Problems lie with ConceptualEntity -- this is not BFO friendly, it is even sheitan -- IAO, that you cited, might help with a somewhat standard rework, but it can become very tedious. I may have missed some of the fine grained ideas in PTRO, however, it looks like there are serious design issues with this branch of the hierarchy, perhaps even independently of a BFO treatment. For example:
1. PTRO:Domain may be a valid class, but as far as I understand them, the terms underneath ought to be instances (individuals) and not (sub)classes. That is, if the Body Weight Domain is _a_ domain and not a class of domains related to body weight. Because this bit deals with submissions, hence documents, I would approach it using IAO or OBI and define parts of documents and types thereof.
2. Most of the properties have (rdfs:)domain or range 'Subject Unique Identifier'. A subject unique identifier is properly represented as an identifier in PTRO. Yet an identifier has no weight and receives no treatment in the real world. All the properties are therefore misattributed. PTRO ought to represent subjects of procedures -- as individual organisms, human or mice. These ought to have the intended relationships. You can always derive more indirect relationships in terms of associations to or from an ID but it is not the fundamental ontological architecture of this domain. Again, organisms undergo procedures -- both are definable in a BFO style ontology, for which I would suggest OBI (other things exist) -- while the sort of properties identifiers have are such as 'being alphanumeric' or 'being 25 characters long' -- for which, OBI / IAO.
You may wish to do all or some of the following :
1- try matching PTRO and BFO as vocabularies -- not sure what benefit you derive aside from avoiding to use OBO ontologies that may have already done this work.
2- try matching to existing OBO ontologies, giving potentially richer mappings -- for which follow OBO's suggestions and reuse existing mappings
3- rework the ontological backbone of PTRO to make it fit under BFO _as an ontology.

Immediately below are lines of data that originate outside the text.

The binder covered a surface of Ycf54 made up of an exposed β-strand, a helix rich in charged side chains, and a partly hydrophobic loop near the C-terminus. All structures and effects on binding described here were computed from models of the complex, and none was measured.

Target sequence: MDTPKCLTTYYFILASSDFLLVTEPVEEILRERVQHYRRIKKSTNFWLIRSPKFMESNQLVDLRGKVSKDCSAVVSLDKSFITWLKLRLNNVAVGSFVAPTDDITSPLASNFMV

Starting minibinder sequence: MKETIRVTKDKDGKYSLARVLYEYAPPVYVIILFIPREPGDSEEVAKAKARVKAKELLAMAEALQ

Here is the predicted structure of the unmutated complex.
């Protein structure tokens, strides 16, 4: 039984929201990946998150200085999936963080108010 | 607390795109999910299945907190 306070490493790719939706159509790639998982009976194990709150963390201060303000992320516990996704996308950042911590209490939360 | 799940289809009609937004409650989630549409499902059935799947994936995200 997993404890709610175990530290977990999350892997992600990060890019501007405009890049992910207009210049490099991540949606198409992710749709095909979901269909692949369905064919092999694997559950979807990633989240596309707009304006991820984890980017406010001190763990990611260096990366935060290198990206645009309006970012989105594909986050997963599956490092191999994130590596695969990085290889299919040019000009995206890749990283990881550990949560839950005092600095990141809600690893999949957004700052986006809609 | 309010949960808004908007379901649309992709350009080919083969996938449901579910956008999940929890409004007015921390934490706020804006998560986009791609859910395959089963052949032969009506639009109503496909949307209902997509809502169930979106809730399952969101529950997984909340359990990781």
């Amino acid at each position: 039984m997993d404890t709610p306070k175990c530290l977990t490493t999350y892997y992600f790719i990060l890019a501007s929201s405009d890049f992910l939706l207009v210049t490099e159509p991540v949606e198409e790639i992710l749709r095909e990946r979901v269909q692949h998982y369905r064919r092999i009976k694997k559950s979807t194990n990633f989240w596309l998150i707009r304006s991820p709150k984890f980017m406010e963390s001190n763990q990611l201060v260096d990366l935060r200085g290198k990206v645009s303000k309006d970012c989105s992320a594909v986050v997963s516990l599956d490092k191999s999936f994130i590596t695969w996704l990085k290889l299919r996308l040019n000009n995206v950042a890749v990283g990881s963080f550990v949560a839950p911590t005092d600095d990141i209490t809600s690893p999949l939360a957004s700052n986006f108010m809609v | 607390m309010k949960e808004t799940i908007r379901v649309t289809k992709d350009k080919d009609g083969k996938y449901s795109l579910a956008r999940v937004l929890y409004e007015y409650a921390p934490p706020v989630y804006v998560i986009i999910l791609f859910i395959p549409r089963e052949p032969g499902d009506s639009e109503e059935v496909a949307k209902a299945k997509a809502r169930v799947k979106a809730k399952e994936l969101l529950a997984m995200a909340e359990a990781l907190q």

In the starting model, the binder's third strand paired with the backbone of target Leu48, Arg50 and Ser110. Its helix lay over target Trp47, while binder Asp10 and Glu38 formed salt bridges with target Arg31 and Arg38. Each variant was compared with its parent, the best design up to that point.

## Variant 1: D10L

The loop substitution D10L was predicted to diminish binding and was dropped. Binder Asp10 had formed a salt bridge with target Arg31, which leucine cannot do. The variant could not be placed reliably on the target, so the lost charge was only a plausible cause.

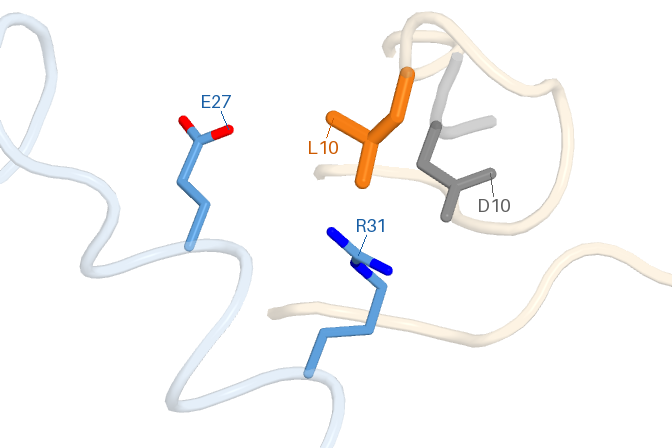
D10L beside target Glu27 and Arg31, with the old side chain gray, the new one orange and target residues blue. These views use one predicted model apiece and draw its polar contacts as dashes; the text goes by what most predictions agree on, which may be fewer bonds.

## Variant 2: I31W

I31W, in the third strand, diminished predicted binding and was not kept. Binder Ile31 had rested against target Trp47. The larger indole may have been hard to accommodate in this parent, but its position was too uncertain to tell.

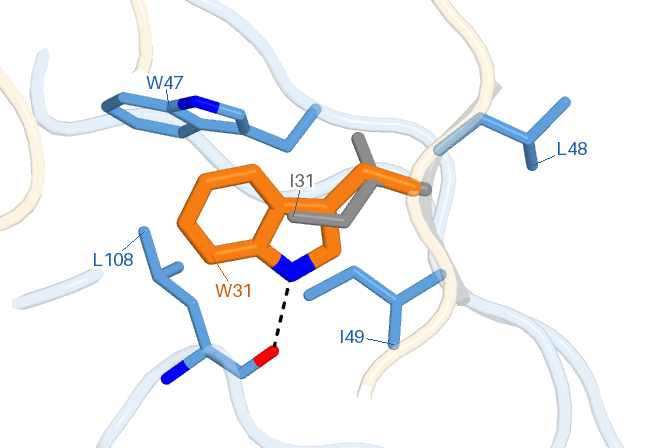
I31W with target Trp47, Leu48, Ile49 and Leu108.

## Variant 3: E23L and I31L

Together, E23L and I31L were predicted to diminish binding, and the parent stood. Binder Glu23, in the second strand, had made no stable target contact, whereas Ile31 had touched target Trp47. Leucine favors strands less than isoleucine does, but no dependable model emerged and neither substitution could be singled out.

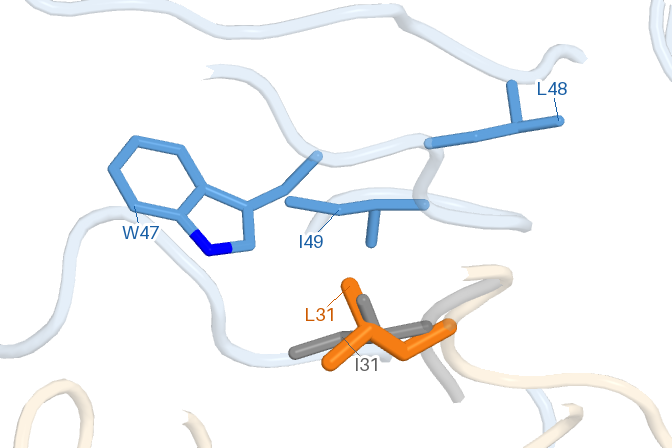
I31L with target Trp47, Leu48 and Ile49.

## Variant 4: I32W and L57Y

The mappings will be built in. Stress test the feasibility and complain when BFO comes short.
4- extend PTRO to make certain definitions explicitly articulated -- possibly, but not necessarily, using other OBO ontologies. The mappings will be either built in or achieved by equivalence, subclass or other more complex means. This may even induce richer terminological mappings, also capitalising on work done in the OBO community.
Hope this helps, I'm sure other people on this list will have more useful insights.